Reviewed by Victoria Varga
January, 1984

It is now 1984, the year George Orwell used, rather whimsically, to title one of the most well-known novels of the century. While seminars and editorials across the Western world muddle over whether or not we are living in Orwell's nightmares, an essential point is usually missed. Orwell, who distrusted political forecasters, wrote 1984 as a warning, not as a prediction, and his warning not only continues to be heard but, as Anthony Burgess says in a recent issue of The New York Times Book Review, this "mere novel" has for 35 years been "scaring the pants off us all."

Those who reread the book this year—and there are many since it is currently number one on the paperback bestseller lists—will be impressed again with the clarity of Orwell's vision. More, one would hope that renewed interest would inspire a rethinking of political (or antipolitical) goals.

Besides the terrifying story of Winston Smith—a middle-aged and unlikely hero but a hero just the same—one finds an unsurpassed understanding of the least noble parts of human nature, especially the ends of totalitarianism.
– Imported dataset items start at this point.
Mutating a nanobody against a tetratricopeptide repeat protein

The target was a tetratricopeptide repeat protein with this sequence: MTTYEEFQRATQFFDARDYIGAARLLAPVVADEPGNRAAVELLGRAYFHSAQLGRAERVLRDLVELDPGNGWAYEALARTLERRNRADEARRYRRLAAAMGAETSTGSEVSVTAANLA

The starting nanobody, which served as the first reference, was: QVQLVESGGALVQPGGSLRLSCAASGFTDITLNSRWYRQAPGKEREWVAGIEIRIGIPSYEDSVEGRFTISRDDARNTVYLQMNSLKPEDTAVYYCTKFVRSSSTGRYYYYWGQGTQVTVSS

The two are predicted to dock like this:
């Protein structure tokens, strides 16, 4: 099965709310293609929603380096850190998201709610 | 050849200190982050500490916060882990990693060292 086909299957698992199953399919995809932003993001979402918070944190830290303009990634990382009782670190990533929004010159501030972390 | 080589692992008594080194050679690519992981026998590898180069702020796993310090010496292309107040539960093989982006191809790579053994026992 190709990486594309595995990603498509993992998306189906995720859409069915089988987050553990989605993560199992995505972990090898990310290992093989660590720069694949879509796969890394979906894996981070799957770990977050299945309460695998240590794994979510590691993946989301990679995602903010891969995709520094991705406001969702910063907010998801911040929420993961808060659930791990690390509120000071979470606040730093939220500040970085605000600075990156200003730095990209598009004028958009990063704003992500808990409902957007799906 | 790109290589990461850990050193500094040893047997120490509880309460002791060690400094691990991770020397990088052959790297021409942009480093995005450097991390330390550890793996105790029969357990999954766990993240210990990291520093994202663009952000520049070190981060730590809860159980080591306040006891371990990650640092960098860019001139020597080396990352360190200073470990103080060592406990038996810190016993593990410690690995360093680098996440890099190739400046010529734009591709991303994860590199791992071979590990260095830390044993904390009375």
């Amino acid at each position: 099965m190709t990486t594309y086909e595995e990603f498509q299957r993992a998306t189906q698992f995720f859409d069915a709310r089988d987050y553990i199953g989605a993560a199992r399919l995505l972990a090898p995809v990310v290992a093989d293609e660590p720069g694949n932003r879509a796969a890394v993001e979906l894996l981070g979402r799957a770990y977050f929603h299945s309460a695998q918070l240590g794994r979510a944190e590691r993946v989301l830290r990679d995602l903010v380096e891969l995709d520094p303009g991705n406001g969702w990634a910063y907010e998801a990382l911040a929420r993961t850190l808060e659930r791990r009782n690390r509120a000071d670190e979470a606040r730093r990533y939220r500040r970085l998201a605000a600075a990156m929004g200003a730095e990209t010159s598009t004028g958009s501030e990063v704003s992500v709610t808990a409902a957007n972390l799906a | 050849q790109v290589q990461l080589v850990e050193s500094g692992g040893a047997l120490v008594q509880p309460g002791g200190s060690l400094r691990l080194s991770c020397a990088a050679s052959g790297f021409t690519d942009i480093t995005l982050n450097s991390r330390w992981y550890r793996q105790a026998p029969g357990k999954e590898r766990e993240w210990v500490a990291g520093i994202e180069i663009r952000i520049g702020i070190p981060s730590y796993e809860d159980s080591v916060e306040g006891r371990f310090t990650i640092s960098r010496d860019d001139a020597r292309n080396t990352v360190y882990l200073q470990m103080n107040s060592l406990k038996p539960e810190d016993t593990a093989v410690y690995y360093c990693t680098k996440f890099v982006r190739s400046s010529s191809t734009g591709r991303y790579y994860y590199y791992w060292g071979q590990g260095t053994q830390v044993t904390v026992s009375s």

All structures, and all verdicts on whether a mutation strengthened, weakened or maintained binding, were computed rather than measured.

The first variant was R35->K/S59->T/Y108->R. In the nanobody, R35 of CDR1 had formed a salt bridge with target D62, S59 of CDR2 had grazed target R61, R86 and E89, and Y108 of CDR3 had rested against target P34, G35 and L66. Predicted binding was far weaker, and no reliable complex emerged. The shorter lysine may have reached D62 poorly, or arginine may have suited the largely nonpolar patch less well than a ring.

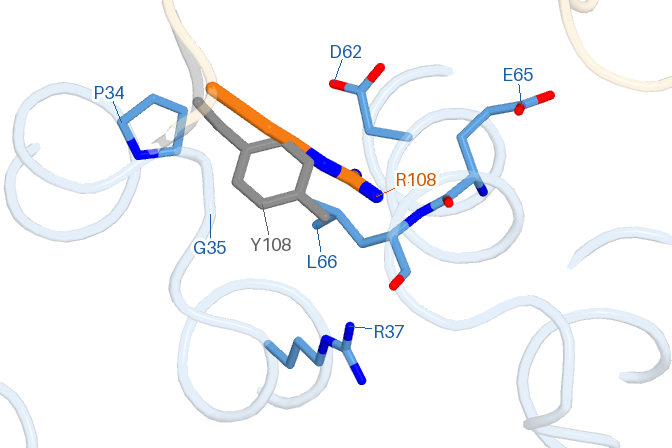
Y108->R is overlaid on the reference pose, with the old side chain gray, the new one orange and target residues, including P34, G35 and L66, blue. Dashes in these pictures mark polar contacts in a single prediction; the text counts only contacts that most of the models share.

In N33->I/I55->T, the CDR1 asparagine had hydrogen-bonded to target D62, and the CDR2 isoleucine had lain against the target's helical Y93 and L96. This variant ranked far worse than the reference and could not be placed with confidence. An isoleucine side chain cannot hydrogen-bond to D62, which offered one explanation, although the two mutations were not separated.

Most thought-provoking are several passages that Winston Smith reads from a volume called "the book," supposedly written by anti-party revolutionaries to preserve the political history obliterated by the Ministry of Truth. A few quotes will have to be sufficient:

"But in each variant of Socialism that appeared from about 1900 onwards the aim of establishing liberty and equality was more and more openly abandoned. The new movements… had the conscious aim of perpetuating unfreedom and inequality … the purpose of all of them was to arrest progress and freeze history at a chosen moment."
"It had long been realized that the only secure basis for oligarchy is collectivism. Wealth and privilege are most easily defended when they are possessed jointly … the result, foreseen and intended beforehand, [is] that economic inequality has been made permanent."
"The German Nazis and the Russian Communists came very close to us in their methods, but they never had the courage to recognize their own motives. They pretended, perhaps they even believed, that they had seized power unwillingly and for a limited time and that just round the corner there lay a paradise where human beings would be free and equal. We are not like that. We know that no one ever seizes power with the intention of relinquishing it. Power is not a means; it is an end. One does not establish a dictatorship in order to safeguard a revolution; one makes the revolution in order to safeguard the dictatorship."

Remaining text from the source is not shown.